看完萧逸表演的片段之后,
张若匀三人心服口服了,垂头丧气地从台上走下去了。
萧逸则是像之前那样,来到了四位评委面前。
尔东升笑着站了起来,然后伸出手:
“祁厅长好。”
萧逸摆出祁厅的标致一笑,然后打着官腔道:
“东升同志你好。”
观众们都发出一阵轻笑,同时也兴奋不已,
萧逸这味儿太够了!
开了玩笑之后,
尔东升正经问道;
“萧逸,你的这个演绎视角很特别。”
“为什么会想到用这样一种方式,创造出一个故事来解释‘胜天半子’?”
“就是那个疯子用自己的身体,当做棋子的故事。”
萧逸整理了一下思绪,平静而自信地回答道:
“这个故事,我起了个名字,叫做《天局》。”
听到这个名字,尔东升眼前一亮。
萧逸继续说着:
“祁同伟这个角色本身就是一个复杂矛盾体。他身上承载着个人野心、内心的挣扎、以及对命运的不甘。”
所以,我认为如果想要真正触及‘胜天半子’的核心,就需要从祁同伟自己的主观视角出发,去探讨他如何与命运对抗。”
“这个过程中,他既是棋盘上的棋子,也是棋局中的棋手。这样,他的行为才会既疯狂又合理。”
他稍作停顿,继续说道:
“从本质上讲,‘胜天半子’是一种无奈中的抗争,祁同伟是个被环境和命运挤压到绝境的人,他在绝境中试图翻盘。”
但他的方式注定是激烈的、甚至是近乎孤注一掷的,这种状态下,他选择的不再是循规蹈矩地遵循规则,而是打破规则——以‘疯子’的身份挑战整个棋局!”
“他牺牲一切,甚至不惜毁灭自己,只为在命运的压迫下赢得哪怕一点点喘息的机会我设想,他会把自己看成一颗棋子,同时又试图掌控整个棋盘!”
“这种极端的方式,是他宣泄内心挣扎的唯一出路。
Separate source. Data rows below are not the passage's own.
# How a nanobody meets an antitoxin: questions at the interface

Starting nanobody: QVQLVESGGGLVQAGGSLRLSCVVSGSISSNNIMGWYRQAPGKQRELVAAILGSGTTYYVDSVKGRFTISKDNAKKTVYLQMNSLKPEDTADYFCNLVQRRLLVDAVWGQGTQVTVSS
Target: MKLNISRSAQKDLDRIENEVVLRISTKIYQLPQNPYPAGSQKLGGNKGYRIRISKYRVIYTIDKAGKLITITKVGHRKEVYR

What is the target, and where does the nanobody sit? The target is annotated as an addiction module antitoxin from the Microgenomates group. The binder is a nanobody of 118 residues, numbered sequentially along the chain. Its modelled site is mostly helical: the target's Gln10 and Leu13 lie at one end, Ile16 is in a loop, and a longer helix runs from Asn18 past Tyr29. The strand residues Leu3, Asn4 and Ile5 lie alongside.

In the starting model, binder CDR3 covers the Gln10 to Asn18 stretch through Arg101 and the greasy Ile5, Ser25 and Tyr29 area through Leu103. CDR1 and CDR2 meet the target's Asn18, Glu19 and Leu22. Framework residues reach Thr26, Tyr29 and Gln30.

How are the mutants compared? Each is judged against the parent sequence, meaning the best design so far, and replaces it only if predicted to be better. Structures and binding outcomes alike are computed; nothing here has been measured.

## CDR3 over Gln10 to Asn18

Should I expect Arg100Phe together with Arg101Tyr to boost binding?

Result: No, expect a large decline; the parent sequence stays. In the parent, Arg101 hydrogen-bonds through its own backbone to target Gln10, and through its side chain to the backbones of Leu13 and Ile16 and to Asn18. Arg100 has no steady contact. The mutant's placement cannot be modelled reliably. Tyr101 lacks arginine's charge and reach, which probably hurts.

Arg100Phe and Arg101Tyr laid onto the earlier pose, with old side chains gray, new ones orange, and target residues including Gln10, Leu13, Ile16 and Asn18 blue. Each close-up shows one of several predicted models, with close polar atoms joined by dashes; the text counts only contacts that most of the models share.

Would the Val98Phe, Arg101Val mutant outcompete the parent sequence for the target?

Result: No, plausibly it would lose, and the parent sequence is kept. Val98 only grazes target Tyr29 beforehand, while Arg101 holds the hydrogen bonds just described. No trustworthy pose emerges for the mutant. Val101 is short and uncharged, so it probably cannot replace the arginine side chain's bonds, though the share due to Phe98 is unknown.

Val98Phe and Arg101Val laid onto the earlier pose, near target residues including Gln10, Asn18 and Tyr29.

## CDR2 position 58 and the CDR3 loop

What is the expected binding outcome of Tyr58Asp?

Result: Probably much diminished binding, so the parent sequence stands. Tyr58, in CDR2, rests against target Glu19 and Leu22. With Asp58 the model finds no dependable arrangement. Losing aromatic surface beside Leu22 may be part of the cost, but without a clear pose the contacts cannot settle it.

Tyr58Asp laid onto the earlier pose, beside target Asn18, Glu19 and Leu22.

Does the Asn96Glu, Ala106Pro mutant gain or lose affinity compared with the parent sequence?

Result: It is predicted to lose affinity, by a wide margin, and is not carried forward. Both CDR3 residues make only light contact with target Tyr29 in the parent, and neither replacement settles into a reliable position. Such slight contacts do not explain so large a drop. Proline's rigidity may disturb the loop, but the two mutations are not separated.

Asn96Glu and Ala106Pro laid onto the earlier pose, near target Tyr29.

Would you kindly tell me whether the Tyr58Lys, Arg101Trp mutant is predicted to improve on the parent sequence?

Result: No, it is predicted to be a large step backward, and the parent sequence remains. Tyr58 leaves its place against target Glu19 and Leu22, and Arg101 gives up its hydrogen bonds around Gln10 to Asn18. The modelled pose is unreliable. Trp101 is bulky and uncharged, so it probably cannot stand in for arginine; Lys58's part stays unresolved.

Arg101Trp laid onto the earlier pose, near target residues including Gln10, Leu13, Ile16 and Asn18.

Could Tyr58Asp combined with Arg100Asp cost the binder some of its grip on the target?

”
评委点点头,显然对萧逸的分析很感兴趣。
萧逸又补充道:
“其实在表演中,我还试图传递一种悖论感——祁同伟的‘胜’并不是完全意义上的胜利。”
“他的‘胜’可能只是一种表面上的对抗,最终甚至会走向失败。”
“如果真的要活下去的话,说实话,凭借祁厅长的枪法还有狙击步枪,千米之内,没有人能靠近他!”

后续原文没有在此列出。